Secondly, one cannot help but notice the radically different responses of the church hierarchy to these events as compared to, say, child molestation by priests. According to Rev. Doyle, not a single pedophile priest was ever excommunicated; few were even defrocked. Rather, as has become clearer and clearer in recent months, these perverts were protected by the powers-that-be and shuttled from diocese to diocese without as much as warning the new constituents; their transgressions were kept out of sight in the hope that they might eventually be out of mind. Indeed, the New York Times reported in March that then-Cardinal Ratzinger (now Pope Benedict XVI) failed to take any action, even to the extent of keeping him away from children, against a known pedophile priest in his own archdiocese; Ratzinger also intervened to delay the defrocking of a California priest who had been convicted of tying up and molesting two young boys, citing “the good of the universal church,” and the need for careful review and more time. By contrast, Sister Margaret was swiftly and unceremoniously shown the door. For saving a life.
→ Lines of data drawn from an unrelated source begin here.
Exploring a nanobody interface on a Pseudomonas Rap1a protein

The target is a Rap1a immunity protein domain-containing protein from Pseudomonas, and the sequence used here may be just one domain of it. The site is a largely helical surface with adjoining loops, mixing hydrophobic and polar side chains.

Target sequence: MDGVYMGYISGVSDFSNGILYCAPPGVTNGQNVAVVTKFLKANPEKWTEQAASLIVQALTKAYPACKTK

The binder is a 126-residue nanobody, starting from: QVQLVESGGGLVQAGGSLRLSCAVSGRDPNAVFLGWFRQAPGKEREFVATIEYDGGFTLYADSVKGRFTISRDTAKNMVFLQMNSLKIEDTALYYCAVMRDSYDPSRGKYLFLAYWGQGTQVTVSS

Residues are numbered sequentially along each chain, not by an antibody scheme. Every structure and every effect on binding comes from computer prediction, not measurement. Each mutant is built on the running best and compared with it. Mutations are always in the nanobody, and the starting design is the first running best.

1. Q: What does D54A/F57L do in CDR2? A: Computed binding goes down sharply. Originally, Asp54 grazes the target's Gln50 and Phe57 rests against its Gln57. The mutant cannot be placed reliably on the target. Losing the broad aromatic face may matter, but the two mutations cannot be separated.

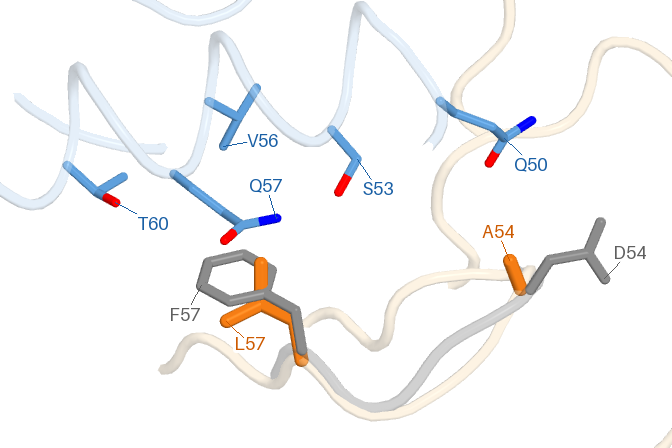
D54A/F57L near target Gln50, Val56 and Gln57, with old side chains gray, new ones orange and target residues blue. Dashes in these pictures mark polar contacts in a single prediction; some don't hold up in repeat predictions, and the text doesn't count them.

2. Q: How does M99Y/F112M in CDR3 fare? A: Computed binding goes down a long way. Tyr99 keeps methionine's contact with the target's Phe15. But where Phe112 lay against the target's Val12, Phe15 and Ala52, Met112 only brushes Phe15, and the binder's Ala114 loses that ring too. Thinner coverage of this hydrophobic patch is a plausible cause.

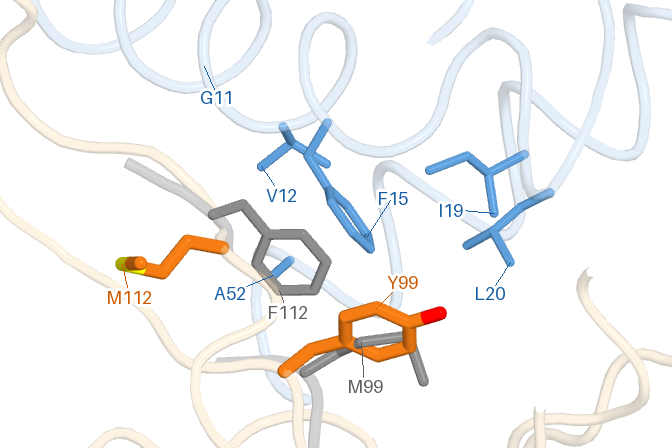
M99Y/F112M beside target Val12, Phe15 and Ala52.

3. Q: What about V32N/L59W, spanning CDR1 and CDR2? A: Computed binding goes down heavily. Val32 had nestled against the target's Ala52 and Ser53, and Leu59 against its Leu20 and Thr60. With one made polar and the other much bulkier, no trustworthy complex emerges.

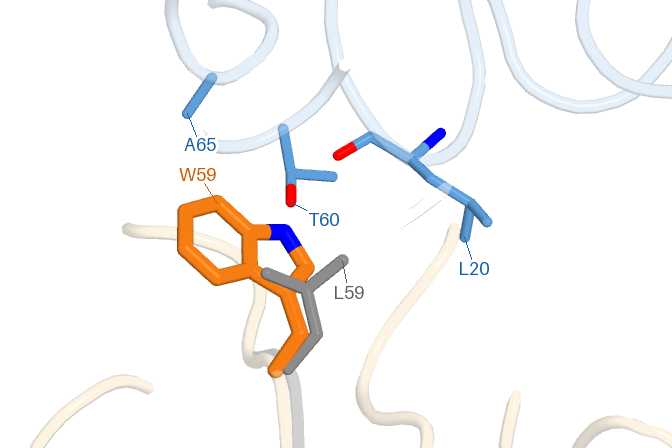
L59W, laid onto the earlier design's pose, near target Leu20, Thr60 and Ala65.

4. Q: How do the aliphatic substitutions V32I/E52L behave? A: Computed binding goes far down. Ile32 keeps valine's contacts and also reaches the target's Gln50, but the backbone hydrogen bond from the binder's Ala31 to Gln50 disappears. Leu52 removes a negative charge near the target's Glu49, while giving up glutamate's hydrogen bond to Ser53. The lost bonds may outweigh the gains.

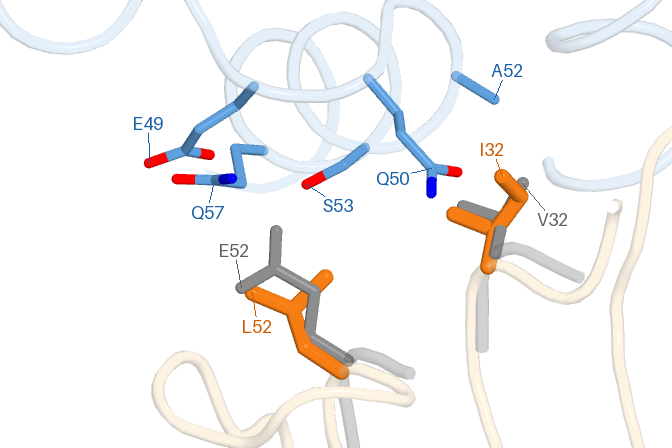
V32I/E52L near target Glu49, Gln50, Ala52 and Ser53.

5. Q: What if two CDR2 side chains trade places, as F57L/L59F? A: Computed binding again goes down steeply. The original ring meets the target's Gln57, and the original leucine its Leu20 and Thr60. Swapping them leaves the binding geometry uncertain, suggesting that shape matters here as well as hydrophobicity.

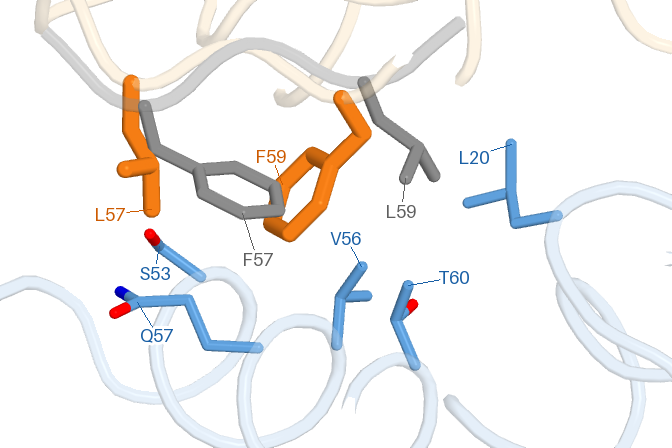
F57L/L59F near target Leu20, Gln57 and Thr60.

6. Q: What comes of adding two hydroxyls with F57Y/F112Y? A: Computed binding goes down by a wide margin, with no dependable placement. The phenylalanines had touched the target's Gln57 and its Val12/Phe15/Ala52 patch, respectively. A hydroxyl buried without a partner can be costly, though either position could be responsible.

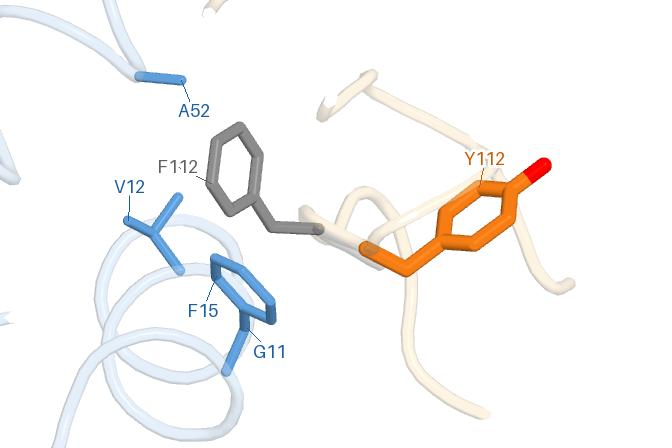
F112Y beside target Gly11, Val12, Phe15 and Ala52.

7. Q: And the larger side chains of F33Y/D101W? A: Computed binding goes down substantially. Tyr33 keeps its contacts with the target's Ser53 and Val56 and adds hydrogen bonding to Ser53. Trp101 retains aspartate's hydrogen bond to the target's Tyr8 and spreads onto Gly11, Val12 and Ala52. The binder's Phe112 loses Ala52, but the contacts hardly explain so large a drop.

If there is an internal consistency here, I confess that it eludes me.

I suppose one could argue that, however heinous it may be, child molestation is not the taking of human life. One could argue, furthermore, that the circumstances don’t matter: that Sister Margaret’s actions admit of no explanation or contextualization. The taking of human life is the taking of human life, and those who do so, or who contribute in any way to doing so, whatever the motivations, are to be immediately excommunicated. This is a consistent and comprehensible rationale. This is why every soldier in the Crusades was excommunicated, why every Catholic who worked on the Manhattan Project was excommunicated, why Pope Pius XII, whose “neutral” inaction during the Holocaust cost probably tens of thousands of lives, was excommunicated. Huh? What’s that? They weren’t? Hmm… if I didn’t know better, I’d think that there was some selectivity in applying this whole killing-leads-to-excommunication thing. But what do I know? I’m a Protestant, and not a very good one, at that.

I do know this much, though. If I’m sick in Phoenix, I want to go someplace other than St. Joseph’s. And I’m sure future Sister Margarets have learned their lessons, too: when in doubt, let her die: it’s the moral thing to do. If you’re agitated at having to make such a decision, go diddle a 10-year-old. It’ll take your mind off things. But don’t get caught doing that, or we’re going to have to move you to a different hospital.